Wednesday, September 21, 2011

Life's too short babe, and time is flyin'

To put it simply: I can't believe I've been in Hungary for a month.

Looking back on the past month, it's both very clear and all a blur. I think back to my first days here and how confused I was and really do see some progress. I am much more comfortable with my family, with school, with people my age, and with where I am. 

The language:
Thanks to my Hungarian lessons, I'm learning a lot of new things about the language. I have broken the habit of saying "thank you" and "sorry" as an impulse and instead feel the need to say "köszi" or "bocsánat."I can pick out parts of sentences that I understand and sometimes even fill in the blanks/get the gist of what's being said. Sometimes I hear a word that has a familiar word ending like "-ban" or "-ok" and I can recognize that it means something is in something or someone is doing something, as the suffixes represent. It is hard to not fall back on English, but I think I shouldn't be so hard on myself. Learning a language is hard, especially if that language is Hungarian. Sure, I look and sound silly saying words like "gyertyán" and "gyönyörű,"but I have learned to be less embarrassed about making mistakes. I've definitely made up my mind though... I will continue to learn Hungarian even after I've left Hungary. I want to actually know this language inside and out (or as close to as possible). 

The culture:
Surprisingly, I haven't had any major culture shock. I've been reading up on it though to see if maybe I have and I just don't realize it. For now, I think I'm in a honeymoon stage. Everything is very exciting and I am almost constantly happy. But, I've read that after some time has passed, the things that I once considered awesome differences will soon become annoying and get old. I'm hoping this won't happen, but I do see some of it. I'm not going to lie -- there are things about the Hungarian culture that I dislike and would change if I had any say in things like that, but I don't dwell on them. There are definitely many more positives than negatives. I'm getting used to things like riding the bus, wearing slippers around the house, eating a big lunch and a small dinner, and walking everywhere. Things are different, but they feel less different than they did three weeks ago. I'm starting to feel normal.

School, family, social life:
I think I've written enough about school on here, so I'll keep this short. I will never understand why my classmates wear high heels or (un?)intentionally sit according to gender or spend 4+ hours a night studying for a test, but these are things I oddly love about school here. It's so different from what I'm used to, but I've grown to really appreciate the strange things. My host family is still as kind as they were the first night. I've gotten quite attached to them and honestly never want to leave them. My social life is... nearly nonexistent. I have made friends in school, but have yet to do anything outside of school with them, which I'm okay with. I spend most of my time with Jill and Sami and Raymond, but I don't think it's negatively effecting me at all. I feel like I talk to someone new everyday, so I'm definitely making Hungarian friends. The language barrier is hard to overcome, but I'm confident that in a few months I'll be able to start making deeper connections and actually do things after school.

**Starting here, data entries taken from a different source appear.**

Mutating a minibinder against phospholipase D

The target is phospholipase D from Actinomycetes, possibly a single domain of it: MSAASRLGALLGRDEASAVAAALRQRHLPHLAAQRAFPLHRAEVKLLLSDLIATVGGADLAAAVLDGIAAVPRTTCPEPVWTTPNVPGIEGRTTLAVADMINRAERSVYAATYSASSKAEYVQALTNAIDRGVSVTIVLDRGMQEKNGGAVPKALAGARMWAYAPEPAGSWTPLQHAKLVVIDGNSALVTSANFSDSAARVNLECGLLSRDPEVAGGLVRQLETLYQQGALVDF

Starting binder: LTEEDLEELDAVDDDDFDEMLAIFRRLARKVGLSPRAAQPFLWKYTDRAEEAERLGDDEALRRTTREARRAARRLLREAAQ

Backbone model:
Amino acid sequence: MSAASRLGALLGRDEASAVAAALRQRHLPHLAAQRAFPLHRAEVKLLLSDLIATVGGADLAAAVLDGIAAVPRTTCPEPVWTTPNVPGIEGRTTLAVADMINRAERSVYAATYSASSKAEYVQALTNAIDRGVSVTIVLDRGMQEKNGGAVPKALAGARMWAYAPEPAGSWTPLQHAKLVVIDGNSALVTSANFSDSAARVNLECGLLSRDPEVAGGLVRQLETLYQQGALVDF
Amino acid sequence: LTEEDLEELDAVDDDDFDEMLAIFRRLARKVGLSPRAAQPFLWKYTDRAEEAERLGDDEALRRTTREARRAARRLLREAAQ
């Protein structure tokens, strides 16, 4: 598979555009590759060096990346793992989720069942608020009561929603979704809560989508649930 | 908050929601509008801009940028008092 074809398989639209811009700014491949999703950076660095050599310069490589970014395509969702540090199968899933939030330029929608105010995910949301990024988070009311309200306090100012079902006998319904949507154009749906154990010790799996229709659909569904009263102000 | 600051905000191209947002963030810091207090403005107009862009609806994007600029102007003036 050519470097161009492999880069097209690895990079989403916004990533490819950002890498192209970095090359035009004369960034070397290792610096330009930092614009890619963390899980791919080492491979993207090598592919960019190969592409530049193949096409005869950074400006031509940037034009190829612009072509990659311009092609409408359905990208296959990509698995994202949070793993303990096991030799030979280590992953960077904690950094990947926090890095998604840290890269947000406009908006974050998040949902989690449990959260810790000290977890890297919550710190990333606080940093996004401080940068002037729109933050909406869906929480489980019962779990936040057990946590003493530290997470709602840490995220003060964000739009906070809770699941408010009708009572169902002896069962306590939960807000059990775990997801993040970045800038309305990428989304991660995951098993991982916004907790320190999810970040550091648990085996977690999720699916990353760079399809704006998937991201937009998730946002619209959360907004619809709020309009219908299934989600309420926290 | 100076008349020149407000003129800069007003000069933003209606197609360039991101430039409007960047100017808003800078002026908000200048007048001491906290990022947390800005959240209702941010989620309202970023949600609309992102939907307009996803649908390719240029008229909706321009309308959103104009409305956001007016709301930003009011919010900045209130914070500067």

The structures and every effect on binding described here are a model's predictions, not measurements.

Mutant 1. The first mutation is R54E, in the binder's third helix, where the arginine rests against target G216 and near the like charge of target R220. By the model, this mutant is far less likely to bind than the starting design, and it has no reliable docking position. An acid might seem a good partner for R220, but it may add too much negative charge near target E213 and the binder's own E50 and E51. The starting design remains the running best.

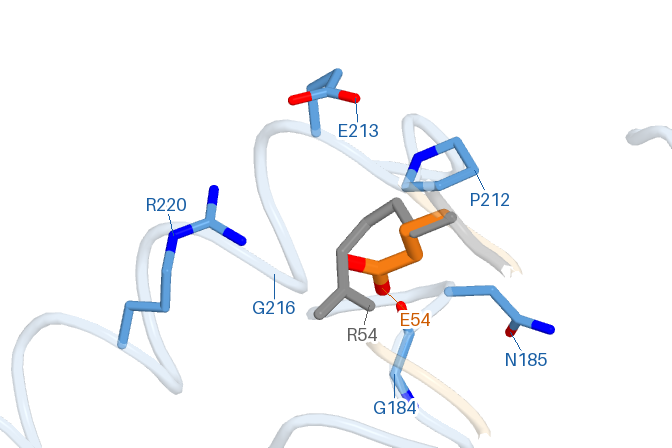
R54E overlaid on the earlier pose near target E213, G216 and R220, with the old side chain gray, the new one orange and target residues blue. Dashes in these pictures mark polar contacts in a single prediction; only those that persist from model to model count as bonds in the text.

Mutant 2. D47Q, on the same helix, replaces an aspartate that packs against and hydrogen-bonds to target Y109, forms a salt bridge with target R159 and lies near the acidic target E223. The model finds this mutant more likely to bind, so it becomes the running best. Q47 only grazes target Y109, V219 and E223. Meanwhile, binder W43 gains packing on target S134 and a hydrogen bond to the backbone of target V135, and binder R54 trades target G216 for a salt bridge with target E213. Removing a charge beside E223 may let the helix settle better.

Every day I spend here is wonderful, but also challenging. There are times when I wish I could stand up and yell at everyone to just speak in English so I can finally understand for once. I definitely long for the days where I can talk to anyone very quickly and with metaphors and sophisticated language and not have to worry if they had any idea what I just said or not. It's a frustrating thing, not being able to speak. Sure, I CAN speak, and I do speak to people, but it's not the same. I'm constantly editing what I really want to say in order to make it make sense to someone who hardly knows English. I've actually zoned out during class and tuned back in expecting to hear English, and was in shock when I heard Hungarian. There are days when I want to quit and just go home because it's too hard. I would never do that, though. I want nothing more than to be exactly where I am.

I'm so glad I'm where I am. I can't imagine what my life would be like if I had stayed in Fresno. I don't even want to think about it, because I know I wouldn't be happy. I am happy here. Boldog vagyok.